Task description: Match the word "effect". Return each line of the data below where it appears.

Exercise data:
::::

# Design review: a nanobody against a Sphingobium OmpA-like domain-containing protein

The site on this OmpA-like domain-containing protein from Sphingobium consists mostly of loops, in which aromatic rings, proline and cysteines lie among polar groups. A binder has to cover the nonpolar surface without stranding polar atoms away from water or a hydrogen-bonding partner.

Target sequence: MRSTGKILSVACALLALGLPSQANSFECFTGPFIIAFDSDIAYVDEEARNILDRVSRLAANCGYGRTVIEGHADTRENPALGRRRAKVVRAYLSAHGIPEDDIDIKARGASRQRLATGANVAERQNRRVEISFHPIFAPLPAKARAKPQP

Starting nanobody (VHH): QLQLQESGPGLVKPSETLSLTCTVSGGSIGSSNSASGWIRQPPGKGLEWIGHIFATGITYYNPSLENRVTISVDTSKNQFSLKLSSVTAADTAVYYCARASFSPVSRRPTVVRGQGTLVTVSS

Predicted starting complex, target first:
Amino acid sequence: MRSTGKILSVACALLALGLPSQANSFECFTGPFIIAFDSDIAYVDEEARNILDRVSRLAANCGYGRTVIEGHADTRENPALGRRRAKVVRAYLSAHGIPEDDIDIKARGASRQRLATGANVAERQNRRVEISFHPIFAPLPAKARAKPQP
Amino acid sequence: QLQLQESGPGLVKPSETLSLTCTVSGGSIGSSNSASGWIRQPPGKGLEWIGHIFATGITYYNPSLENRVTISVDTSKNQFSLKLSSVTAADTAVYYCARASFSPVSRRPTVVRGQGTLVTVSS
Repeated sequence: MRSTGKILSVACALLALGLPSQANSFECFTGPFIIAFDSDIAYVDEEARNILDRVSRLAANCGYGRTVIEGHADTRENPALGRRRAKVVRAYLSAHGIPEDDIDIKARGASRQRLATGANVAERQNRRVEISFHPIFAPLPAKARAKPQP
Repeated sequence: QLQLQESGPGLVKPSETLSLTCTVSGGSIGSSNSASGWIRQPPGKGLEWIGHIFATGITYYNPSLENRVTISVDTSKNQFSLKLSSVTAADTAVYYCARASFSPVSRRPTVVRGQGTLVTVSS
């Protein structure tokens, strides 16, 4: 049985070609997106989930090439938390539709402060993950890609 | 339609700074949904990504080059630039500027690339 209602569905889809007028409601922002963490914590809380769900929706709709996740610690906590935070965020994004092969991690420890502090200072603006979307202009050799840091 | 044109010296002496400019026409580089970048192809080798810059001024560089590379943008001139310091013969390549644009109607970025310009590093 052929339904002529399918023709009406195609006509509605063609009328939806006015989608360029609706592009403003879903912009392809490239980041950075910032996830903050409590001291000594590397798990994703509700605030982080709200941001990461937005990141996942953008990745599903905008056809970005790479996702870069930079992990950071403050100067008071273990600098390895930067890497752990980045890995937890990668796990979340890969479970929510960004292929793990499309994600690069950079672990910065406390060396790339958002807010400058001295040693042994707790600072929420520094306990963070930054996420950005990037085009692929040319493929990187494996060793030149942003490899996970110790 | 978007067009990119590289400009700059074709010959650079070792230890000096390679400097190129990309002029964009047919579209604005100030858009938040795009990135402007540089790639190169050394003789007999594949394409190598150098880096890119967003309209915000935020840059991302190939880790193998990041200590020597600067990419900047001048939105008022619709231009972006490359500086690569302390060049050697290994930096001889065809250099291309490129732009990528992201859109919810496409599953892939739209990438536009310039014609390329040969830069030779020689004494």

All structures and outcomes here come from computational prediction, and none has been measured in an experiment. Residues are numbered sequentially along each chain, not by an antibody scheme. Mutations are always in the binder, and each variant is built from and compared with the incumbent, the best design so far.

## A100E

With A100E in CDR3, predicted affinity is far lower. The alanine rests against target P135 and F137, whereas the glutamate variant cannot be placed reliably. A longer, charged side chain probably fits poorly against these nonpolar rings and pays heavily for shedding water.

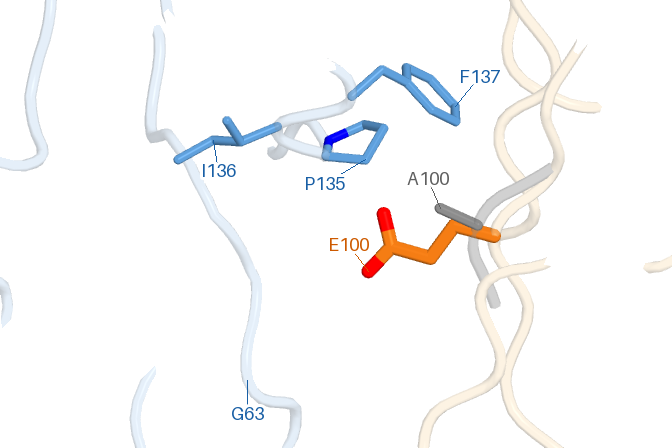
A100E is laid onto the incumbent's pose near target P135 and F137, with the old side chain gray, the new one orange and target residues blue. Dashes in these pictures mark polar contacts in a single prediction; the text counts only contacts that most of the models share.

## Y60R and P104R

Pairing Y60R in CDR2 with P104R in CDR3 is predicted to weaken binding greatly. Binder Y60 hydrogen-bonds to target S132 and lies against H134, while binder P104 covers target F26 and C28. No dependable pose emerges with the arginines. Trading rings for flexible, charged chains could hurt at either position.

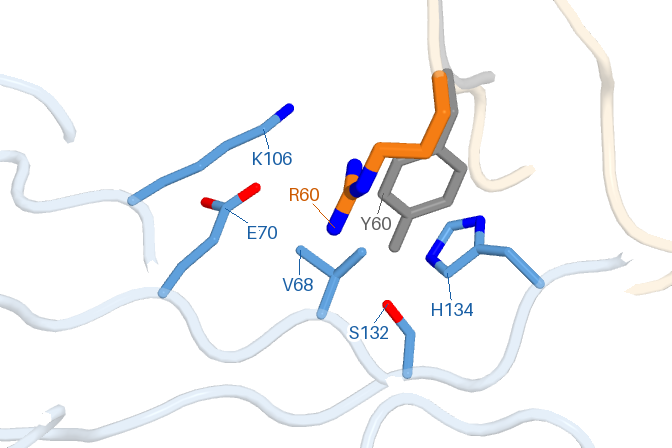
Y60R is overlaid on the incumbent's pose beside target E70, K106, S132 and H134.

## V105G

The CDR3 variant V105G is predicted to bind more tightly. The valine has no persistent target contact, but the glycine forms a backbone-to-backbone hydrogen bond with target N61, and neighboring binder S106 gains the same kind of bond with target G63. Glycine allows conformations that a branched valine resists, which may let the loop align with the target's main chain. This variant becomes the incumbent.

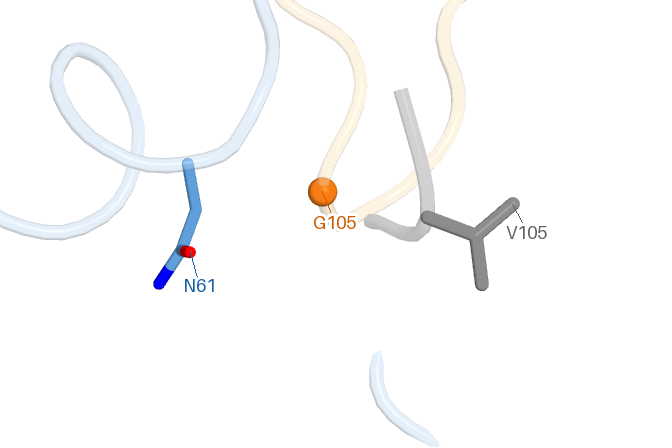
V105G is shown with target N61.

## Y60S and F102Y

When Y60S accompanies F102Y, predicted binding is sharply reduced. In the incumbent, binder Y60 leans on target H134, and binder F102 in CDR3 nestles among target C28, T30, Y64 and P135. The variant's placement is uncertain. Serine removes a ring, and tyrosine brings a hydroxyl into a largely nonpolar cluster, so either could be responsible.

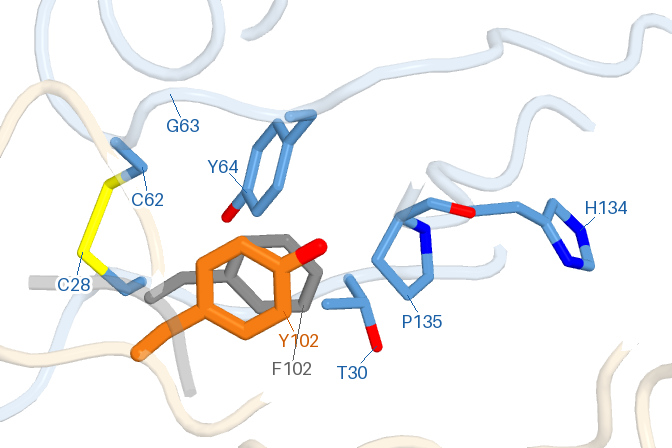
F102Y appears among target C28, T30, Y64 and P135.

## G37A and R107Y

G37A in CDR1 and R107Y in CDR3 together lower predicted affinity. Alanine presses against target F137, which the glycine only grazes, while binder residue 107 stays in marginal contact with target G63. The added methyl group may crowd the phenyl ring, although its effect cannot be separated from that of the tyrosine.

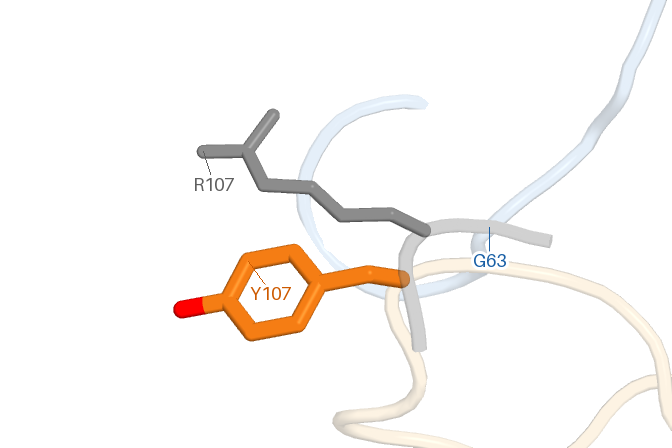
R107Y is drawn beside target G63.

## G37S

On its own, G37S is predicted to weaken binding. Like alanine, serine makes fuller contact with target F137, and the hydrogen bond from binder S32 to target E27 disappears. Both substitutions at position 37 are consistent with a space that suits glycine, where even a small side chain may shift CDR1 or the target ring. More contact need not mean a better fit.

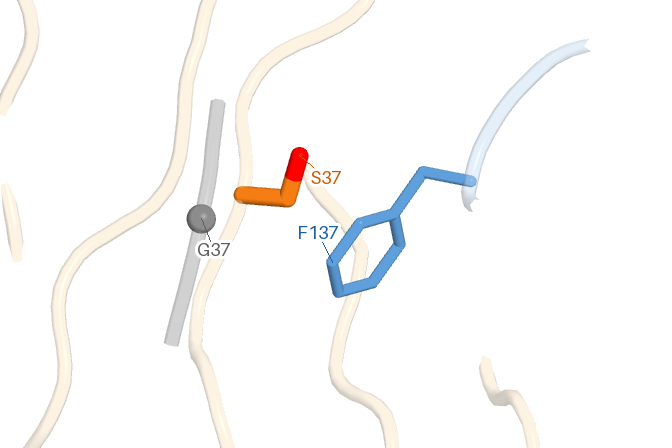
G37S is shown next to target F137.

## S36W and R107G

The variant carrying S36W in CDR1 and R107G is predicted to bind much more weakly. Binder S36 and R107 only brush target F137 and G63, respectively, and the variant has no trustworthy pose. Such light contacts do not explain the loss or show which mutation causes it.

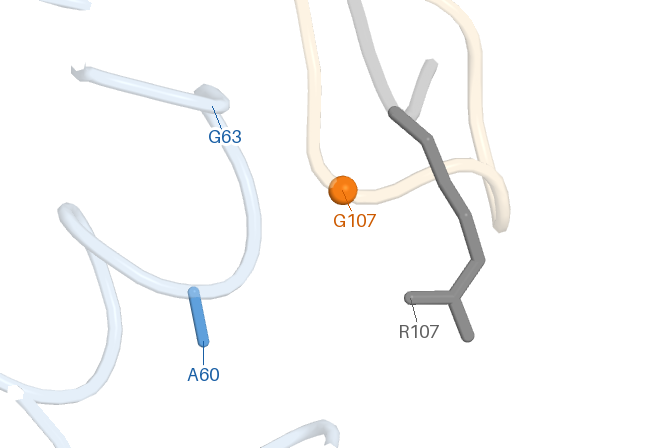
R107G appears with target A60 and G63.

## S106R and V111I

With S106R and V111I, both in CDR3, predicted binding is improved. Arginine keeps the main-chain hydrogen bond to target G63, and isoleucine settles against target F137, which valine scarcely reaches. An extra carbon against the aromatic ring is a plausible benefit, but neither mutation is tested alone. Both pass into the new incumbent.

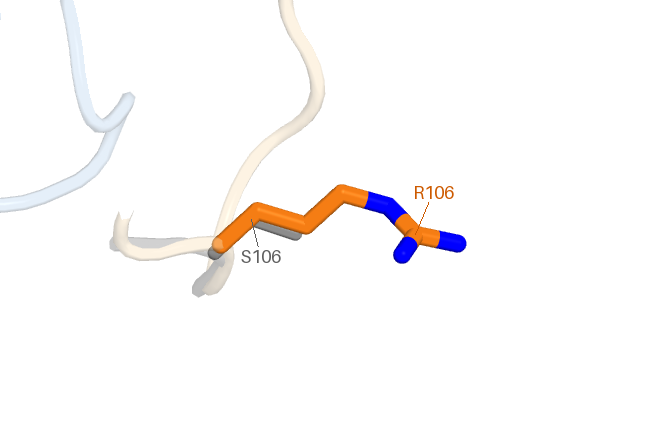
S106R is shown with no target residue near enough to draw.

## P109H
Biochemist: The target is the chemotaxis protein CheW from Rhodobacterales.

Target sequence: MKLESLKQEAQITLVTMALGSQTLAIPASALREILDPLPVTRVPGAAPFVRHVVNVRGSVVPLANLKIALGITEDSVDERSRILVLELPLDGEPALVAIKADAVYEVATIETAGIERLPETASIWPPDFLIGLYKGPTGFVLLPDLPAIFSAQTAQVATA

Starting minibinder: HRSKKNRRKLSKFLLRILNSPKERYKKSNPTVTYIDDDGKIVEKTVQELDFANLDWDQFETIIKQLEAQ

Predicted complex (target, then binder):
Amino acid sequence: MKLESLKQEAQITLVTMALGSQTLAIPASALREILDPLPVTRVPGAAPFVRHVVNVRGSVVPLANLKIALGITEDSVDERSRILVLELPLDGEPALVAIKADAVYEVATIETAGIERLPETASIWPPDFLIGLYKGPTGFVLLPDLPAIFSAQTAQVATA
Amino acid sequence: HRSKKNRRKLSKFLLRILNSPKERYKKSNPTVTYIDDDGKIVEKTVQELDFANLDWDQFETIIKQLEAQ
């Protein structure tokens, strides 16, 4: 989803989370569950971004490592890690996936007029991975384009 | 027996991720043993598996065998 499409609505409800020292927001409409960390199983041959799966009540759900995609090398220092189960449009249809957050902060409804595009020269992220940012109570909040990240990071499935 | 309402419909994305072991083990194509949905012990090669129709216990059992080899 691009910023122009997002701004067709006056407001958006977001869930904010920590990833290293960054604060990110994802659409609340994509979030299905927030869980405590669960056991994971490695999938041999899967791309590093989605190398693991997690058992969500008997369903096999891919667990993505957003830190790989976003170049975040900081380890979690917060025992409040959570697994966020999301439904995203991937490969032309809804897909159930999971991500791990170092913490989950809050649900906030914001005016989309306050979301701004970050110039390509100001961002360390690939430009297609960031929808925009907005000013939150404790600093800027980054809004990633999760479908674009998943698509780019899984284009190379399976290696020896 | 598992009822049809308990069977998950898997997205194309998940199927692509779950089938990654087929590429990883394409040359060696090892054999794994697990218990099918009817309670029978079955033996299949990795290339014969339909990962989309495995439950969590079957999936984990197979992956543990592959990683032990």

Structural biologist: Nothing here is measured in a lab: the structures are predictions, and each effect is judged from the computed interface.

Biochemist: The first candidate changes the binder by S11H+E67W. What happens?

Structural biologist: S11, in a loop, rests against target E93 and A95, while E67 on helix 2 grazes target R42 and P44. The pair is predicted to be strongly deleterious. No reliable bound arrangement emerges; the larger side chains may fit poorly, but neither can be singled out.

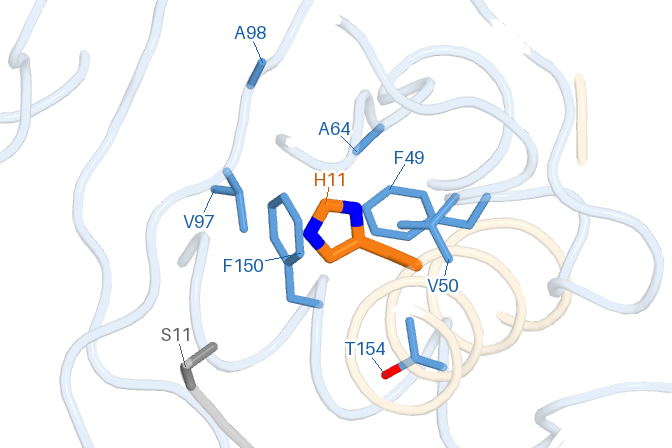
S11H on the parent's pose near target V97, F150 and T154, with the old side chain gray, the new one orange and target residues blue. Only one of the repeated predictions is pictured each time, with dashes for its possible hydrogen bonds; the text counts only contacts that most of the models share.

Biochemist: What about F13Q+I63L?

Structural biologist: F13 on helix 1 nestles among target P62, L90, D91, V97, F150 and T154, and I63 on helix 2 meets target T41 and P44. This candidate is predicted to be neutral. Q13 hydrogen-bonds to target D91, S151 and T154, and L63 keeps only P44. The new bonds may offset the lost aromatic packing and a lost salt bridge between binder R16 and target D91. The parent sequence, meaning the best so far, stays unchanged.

::::

Result for this exercise:
G37A in CDR1 and R107Y in CDR3 together lower predicted affinity. Alanine presses against target F137, which the glycine only grazes, while binder residue 107 stays in marginal contact with target G63. The added methyl group may crowd the phenyl ring, although its effect cannot be separated from that of the tyrosine.
Structural biologist: Nothing here is measured in a lab: the structures are predictions, and each effect is judged from the computed interface.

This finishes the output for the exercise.